Nesta semana, dia 3 de março, se vivo meu avô Henrique completaria 101 anos. Faleceu em 2014, de repente. Ninguém esperava, afinal o véio estava a todo vapor. Só era meio surdo já há bastante tempo, tanto que quando falávamos com ele já era normal subirmos o tom de voz para que nos escutasse bem. Mas era uma figura.
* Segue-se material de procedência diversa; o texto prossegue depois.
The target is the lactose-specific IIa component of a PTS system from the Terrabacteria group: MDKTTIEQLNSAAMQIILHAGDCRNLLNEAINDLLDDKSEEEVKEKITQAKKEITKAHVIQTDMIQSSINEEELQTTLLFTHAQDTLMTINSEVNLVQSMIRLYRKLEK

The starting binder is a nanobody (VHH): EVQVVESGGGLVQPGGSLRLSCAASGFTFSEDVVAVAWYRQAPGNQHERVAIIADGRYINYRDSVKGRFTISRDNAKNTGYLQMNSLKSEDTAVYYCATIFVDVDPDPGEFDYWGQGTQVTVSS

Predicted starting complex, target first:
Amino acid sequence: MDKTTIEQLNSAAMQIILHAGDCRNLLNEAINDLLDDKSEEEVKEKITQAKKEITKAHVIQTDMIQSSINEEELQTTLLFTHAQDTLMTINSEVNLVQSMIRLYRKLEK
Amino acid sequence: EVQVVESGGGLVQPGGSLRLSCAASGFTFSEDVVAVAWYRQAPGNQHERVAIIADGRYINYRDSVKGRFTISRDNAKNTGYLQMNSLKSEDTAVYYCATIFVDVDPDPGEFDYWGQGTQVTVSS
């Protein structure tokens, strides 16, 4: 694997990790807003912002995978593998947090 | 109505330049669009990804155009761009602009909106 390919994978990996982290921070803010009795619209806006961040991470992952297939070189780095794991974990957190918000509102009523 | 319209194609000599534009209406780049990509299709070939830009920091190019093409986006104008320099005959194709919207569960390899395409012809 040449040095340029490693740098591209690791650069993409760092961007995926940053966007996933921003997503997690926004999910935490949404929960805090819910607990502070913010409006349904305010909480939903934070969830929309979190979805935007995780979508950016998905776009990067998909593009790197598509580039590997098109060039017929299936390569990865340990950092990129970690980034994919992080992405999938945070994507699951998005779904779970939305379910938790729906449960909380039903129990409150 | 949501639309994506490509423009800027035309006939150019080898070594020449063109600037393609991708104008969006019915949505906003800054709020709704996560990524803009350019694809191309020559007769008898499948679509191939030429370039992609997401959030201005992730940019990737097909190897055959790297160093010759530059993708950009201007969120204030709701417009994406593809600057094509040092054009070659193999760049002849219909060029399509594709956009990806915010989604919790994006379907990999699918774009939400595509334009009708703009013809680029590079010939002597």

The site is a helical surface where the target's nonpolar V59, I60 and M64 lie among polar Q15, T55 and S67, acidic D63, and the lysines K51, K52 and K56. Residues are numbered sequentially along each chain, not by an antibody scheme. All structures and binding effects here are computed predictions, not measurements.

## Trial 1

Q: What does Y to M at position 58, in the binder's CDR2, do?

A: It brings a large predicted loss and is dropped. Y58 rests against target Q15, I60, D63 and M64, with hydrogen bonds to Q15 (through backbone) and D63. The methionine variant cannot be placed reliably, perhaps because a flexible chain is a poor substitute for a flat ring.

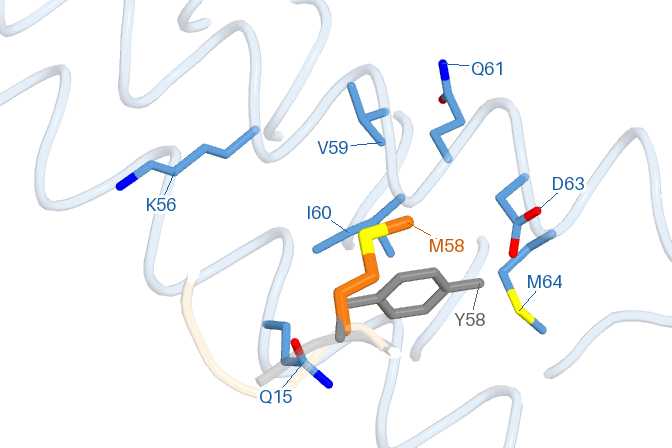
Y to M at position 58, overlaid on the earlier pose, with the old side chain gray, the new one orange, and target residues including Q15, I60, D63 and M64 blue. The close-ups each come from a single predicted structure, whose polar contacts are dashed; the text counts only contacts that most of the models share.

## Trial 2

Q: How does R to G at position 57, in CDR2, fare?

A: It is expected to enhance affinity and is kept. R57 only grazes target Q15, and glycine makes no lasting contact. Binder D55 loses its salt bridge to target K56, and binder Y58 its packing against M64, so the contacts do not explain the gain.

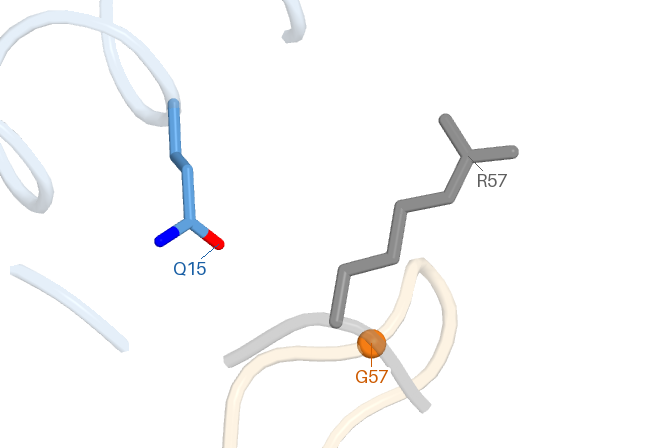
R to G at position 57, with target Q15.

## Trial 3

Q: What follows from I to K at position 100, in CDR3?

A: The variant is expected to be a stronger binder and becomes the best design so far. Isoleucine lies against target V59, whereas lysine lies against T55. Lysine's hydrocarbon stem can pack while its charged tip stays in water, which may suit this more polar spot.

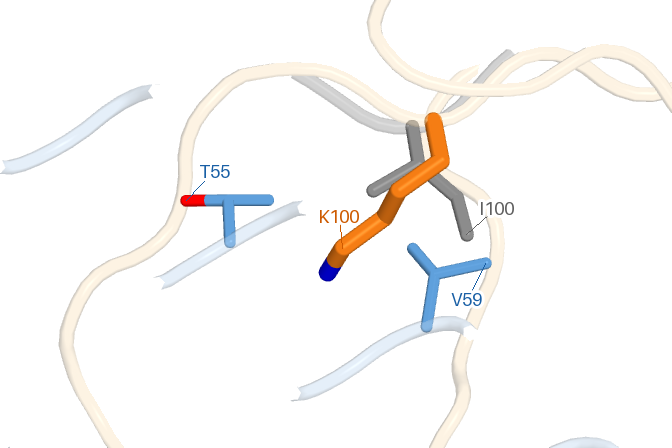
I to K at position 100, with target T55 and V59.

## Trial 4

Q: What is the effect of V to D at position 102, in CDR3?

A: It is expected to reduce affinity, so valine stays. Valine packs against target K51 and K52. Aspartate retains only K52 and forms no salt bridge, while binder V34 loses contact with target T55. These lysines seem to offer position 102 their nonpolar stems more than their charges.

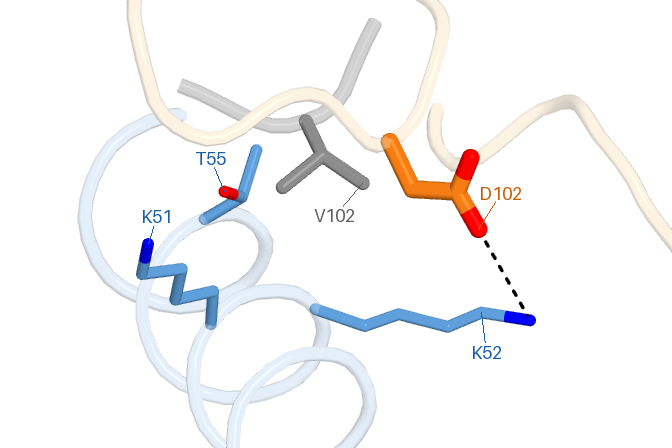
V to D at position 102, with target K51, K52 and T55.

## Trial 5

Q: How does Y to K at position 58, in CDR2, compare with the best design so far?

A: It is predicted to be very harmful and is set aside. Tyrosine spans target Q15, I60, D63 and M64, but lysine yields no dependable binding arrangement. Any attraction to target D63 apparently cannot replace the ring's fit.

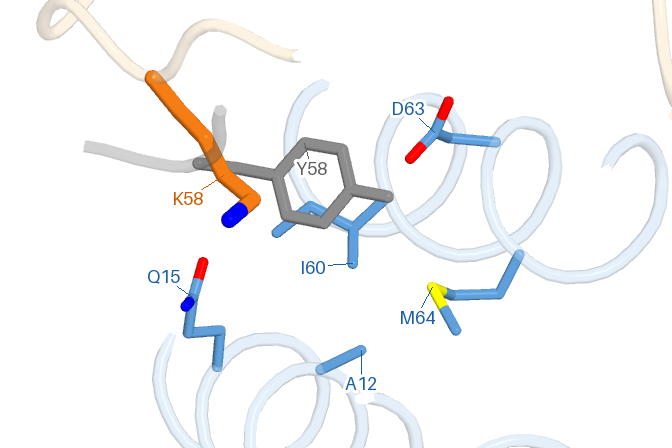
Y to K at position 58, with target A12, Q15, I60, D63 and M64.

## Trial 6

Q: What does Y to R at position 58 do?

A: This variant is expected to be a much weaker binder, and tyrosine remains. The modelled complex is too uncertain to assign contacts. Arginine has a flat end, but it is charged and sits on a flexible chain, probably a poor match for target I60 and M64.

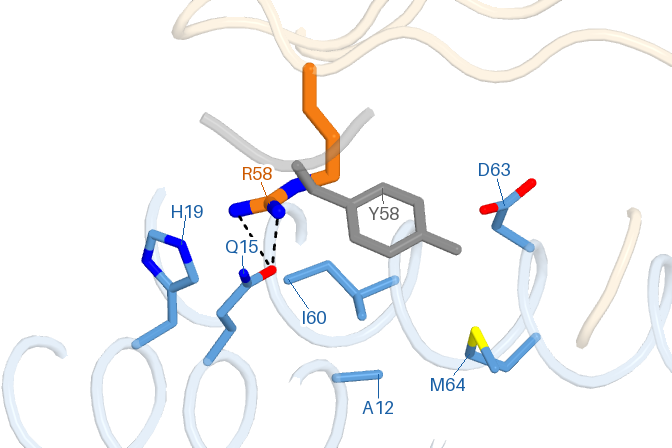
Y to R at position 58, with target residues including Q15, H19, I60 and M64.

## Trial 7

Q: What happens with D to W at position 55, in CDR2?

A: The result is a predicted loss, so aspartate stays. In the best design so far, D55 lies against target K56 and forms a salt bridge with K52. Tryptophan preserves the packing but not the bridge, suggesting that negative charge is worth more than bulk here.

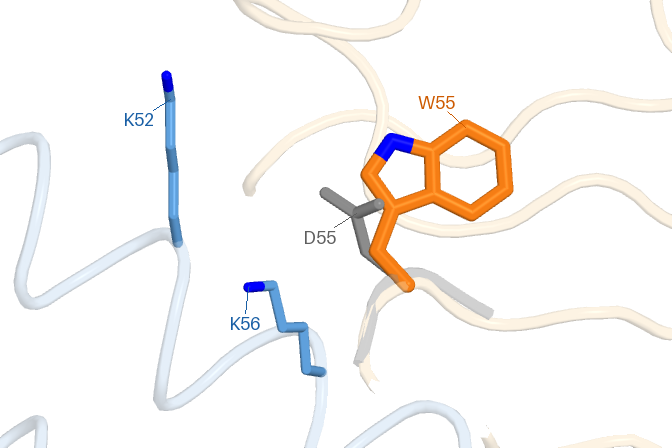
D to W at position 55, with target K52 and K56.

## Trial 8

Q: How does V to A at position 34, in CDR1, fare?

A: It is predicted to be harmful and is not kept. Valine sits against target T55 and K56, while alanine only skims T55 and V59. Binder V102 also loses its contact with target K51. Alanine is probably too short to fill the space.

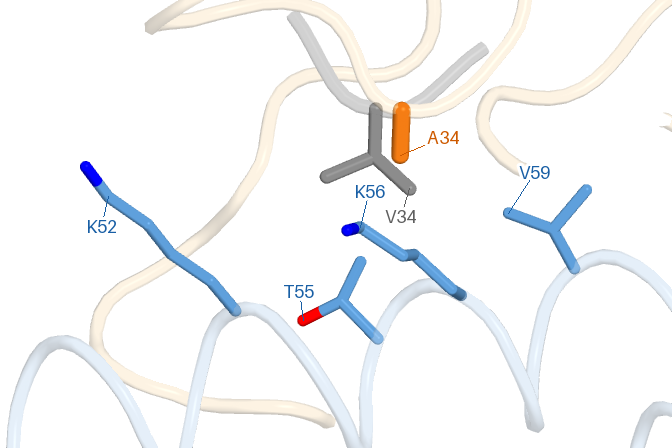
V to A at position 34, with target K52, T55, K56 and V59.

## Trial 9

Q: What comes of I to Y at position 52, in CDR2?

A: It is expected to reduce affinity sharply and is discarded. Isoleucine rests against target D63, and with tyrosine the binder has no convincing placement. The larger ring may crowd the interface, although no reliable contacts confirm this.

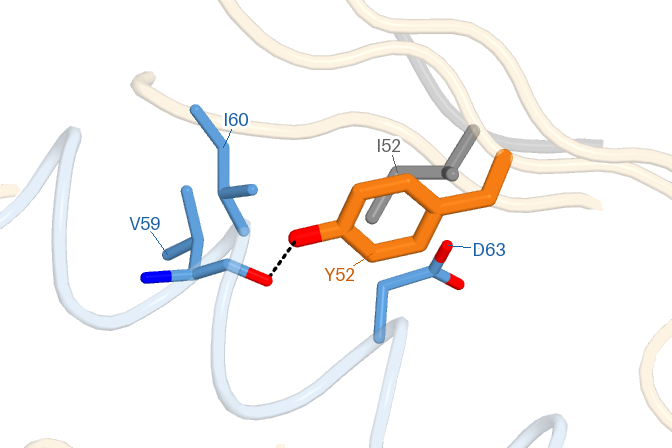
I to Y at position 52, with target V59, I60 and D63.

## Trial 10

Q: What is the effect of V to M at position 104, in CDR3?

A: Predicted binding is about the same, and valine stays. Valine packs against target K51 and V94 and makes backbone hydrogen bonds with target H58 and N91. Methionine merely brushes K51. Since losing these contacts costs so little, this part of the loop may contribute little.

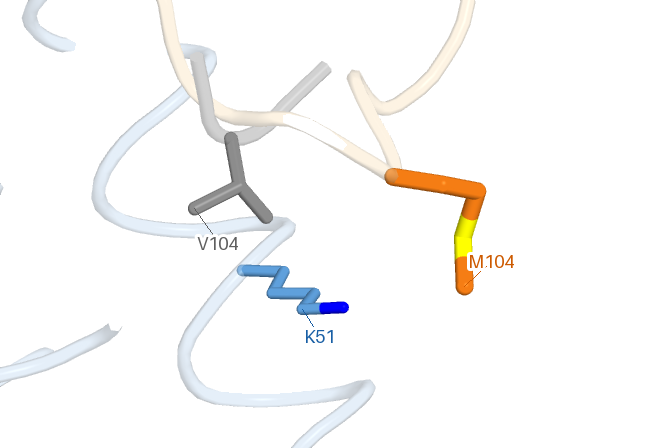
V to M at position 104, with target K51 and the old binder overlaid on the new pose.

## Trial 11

Pioneiro de Londrina, ele viu e participou do crescimento da cidade, onde construiu sua família e também ajudou muita gente.

Nascido em Piracicaba (SP), assim como minha avó Lídia – que completaria 100 anos em 2021 -, veio com ela para Londrina em 1947, quatro anos depois de se casarem e de terem a primeira filha, minha tia Ivone. Irmã Sônia, minha tia freira e segunda filha dos meus avós, tinha um ano de idade. Aqui, montaram a Venda do Henrique Blanco, um armazém à moda antiga que vendia os chamados secos e molhados – produtos como arroz, feijão, sabão, açúcar, fubá, querosene, álcool, cachaça etc. – para toda a região rural do “Apertado”, na Estrada do Irerê, km 20. Meu avô atendia as fazendas e comprava cereais delas, que vinha revender em Londrina, onde aproveitava para comprar no atacado e abastecer o seu comércio.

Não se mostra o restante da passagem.